Dia menenangkan diri sejenak sebelum berkata, “Tidak, perhitungan Anda benar.”
Terdapat 120 pemain di lantai 7. Jawabannya adalah waktu yang tersisa akan berkurang dua belas menit setiap kali seorang pemain meninggal.
‘Di setiap tim juga terdapat monster yang menyamar.’
Seo Jun-Ho tiba-tiba teringat akan saran dari sistem tersebut.
– Tujuan dari labirin jahat ini adalah untuk membunuh penyusup dengan menyesatkan mereka, jadi harap diingat hal itu.
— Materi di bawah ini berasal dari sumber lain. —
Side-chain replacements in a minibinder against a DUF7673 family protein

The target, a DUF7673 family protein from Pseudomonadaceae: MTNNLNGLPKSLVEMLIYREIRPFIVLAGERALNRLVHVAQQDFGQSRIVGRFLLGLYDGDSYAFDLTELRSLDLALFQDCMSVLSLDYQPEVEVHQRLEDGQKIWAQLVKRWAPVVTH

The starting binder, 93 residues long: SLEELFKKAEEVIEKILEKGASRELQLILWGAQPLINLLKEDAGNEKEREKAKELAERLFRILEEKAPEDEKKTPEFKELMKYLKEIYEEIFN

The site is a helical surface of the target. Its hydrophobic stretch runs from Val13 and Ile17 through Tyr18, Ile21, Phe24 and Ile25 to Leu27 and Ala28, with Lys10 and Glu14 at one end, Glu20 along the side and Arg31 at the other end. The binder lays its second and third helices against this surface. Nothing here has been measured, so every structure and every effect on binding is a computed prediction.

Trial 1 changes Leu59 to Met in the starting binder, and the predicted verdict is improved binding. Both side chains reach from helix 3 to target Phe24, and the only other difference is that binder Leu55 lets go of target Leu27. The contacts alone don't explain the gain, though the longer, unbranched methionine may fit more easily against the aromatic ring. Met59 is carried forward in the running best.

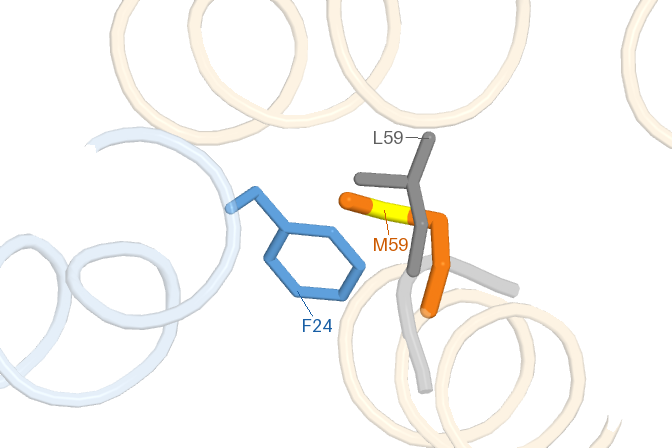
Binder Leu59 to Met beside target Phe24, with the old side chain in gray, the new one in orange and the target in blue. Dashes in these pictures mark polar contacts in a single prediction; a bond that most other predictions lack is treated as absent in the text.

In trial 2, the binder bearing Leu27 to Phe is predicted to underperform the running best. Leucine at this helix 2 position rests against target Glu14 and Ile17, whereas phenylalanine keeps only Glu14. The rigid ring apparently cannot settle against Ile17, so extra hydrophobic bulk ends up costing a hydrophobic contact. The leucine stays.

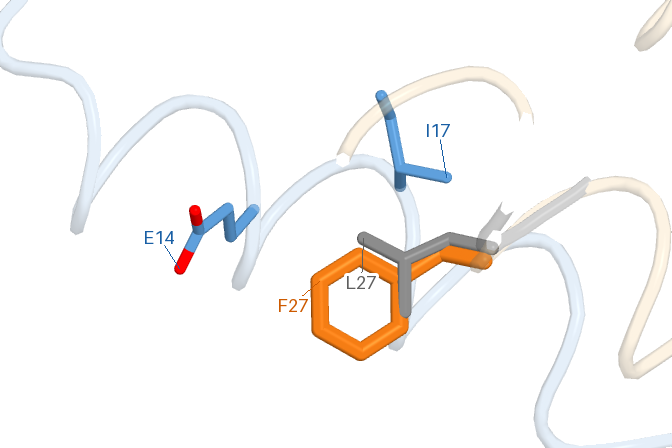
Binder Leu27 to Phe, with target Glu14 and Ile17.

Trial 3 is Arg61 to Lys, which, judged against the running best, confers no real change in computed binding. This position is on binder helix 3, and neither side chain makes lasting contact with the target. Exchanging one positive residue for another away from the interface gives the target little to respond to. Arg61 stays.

Dengan kata lain, labirin ini pada dasarnya adalah tempat eksekusi yang didedikasikan untuk membunuh para Pemain. Ini bukanlah arena yang adil sama sekali, tidak seperti Gerbang atau Ruang Bawah Tanah yang telah dimasuki para Pemain sepanjang hidup mereka.
Ekspresi Seo Jun-Ho berubah dingin. Awalnya dia mengira laju kemajuan mereka cukup cepat, tetapi ternyata sangat lambat.
“Kurasa aku telah melakukan kesalahan,” kata Seo Jun-Ho sambil memikirkan para Pemain yang sekarat di suatu tempat di labirin bahkan saat ini.